_Required work_. Locate every line below that contains the word "strengthens" and copy it.

_Source records_.
*** Begin section ***

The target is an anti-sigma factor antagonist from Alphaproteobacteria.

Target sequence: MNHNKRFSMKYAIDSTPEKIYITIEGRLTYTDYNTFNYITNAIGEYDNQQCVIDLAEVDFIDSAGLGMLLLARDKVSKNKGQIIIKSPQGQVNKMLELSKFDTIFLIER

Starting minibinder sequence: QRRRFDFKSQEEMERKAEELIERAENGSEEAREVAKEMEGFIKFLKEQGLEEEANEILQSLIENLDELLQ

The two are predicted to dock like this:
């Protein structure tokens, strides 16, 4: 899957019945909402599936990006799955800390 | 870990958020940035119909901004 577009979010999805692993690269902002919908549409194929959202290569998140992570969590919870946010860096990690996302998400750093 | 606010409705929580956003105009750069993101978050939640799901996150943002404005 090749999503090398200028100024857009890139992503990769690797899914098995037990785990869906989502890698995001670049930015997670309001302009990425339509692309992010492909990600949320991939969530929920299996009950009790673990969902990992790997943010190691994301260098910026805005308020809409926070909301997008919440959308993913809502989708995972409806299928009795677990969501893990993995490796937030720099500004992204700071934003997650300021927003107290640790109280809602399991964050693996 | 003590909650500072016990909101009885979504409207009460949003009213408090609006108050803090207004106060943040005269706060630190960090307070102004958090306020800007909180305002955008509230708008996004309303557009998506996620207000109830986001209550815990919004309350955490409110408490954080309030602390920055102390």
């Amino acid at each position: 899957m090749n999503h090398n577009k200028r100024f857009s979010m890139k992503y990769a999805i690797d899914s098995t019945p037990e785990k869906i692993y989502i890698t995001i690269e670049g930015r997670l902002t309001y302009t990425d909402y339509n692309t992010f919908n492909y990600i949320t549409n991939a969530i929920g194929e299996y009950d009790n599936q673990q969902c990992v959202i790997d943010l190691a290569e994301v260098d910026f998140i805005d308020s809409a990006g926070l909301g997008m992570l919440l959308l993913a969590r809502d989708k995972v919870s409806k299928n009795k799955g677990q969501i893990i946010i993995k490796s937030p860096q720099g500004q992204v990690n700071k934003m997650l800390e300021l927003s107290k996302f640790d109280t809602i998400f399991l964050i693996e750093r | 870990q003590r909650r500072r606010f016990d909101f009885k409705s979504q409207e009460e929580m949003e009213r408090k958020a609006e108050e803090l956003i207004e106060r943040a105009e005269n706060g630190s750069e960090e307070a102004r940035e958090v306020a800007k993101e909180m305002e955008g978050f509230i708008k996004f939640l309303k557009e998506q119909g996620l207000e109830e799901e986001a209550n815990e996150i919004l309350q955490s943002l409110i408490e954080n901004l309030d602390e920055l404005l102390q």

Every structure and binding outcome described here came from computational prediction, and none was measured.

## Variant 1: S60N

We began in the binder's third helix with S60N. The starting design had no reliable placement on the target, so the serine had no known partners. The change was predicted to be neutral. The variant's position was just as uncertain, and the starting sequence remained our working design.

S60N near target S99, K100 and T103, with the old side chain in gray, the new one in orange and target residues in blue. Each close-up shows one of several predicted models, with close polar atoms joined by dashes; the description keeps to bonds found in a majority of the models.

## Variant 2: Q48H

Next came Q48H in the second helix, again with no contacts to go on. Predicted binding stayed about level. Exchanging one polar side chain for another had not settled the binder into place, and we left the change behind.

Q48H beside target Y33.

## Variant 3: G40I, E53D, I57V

*** End section ***
*** Begin section ***

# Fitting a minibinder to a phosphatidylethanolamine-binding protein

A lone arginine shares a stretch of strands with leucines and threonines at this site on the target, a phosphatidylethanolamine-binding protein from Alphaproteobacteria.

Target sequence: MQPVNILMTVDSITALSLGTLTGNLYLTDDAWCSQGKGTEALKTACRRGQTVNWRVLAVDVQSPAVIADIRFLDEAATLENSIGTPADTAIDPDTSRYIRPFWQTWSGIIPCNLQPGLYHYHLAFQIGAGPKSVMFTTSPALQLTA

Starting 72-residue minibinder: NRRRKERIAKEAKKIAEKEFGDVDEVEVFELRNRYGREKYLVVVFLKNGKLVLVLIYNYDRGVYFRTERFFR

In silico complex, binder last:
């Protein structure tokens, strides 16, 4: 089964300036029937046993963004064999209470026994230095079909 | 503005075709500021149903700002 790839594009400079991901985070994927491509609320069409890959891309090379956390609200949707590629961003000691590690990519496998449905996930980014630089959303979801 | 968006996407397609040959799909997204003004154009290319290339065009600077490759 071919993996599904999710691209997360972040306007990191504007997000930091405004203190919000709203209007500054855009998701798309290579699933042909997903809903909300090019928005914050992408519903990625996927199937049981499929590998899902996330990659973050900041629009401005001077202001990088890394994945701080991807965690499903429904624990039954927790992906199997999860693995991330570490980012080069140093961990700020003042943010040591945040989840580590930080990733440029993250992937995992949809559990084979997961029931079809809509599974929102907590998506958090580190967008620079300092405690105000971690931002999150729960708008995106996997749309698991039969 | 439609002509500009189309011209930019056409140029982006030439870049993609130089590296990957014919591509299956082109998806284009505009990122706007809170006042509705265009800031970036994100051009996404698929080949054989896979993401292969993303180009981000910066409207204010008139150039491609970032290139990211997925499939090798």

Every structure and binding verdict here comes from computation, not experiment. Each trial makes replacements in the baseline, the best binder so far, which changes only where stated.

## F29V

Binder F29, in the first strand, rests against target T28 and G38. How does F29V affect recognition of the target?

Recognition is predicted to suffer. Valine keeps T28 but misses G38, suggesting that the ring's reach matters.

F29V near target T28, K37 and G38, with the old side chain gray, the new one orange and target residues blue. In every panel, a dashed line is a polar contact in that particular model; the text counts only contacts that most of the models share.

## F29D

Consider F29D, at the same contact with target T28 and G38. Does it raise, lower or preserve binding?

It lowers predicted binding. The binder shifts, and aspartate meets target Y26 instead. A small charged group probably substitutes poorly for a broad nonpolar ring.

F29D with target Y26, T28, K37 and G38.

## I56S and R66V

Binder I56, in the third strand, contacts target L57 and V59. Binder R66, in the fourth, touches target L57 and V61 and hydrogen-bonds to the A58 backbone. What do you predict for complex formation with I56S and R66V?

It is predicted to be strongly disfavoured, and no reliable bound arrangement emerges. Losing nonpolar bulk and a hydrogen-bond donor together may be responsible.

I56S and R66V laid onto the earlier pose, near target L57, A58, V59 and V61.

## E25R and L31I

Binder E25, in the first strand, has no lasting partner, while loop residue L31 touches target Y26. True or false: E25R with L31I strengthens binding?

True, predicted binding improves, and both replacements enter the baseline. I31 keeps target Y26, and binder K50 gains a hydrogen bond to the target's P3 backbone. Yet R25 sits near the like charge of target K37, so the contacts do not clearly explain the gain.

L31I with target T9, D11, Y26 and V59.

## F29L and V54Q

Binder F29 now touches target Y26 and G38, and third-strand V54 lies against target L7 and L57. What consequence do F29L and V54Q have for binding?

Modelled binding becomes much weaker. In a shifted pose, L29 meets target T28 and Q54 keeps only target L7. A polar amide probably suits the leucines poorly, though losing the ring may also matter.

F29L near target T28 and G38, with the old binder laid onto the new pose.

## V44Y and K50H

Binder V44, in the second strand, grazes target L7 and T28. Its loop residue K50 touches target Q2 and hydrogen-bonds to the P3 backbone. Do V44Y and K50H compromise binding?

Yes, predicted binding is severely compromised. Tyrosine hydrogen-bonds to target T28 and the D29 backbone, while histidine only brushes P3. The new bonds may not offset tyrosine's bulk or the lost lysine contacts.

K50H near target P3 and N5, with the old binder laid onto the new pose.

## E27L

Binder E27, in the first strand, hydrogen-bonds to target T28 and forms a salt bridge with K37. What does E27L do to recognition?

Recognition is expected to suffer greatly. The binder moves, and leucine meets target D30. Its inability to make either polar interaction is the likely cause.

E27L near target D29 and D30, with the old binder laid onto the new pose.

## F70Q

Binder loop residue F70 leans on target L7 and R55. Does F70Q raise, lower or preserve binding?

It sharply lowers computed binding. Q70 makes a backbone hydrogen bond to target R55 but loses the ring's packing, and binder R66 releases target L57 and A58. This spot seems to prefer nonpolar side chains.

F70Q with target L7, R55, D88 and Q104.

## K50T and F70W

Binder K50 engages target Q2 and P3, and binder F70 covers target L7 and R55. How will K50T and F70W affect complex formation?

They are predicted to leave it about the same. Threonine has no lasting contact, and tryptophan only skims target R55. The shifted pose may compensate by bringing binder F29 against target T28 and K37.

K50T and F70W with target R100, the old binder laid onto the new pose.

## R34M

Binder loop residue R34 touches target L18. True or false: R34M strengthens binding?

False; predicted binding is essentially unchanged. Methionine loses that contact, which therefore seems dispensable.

*** End section ***

_Solution to this problem_.
Binder E25, in the first strand, has no lasting partner, while loop residue L31 touches target Y26. True or false: E25R with L31I strengthens binding?
Binder loop residue R34 touches target L18. True or false: R34M strengthens binding?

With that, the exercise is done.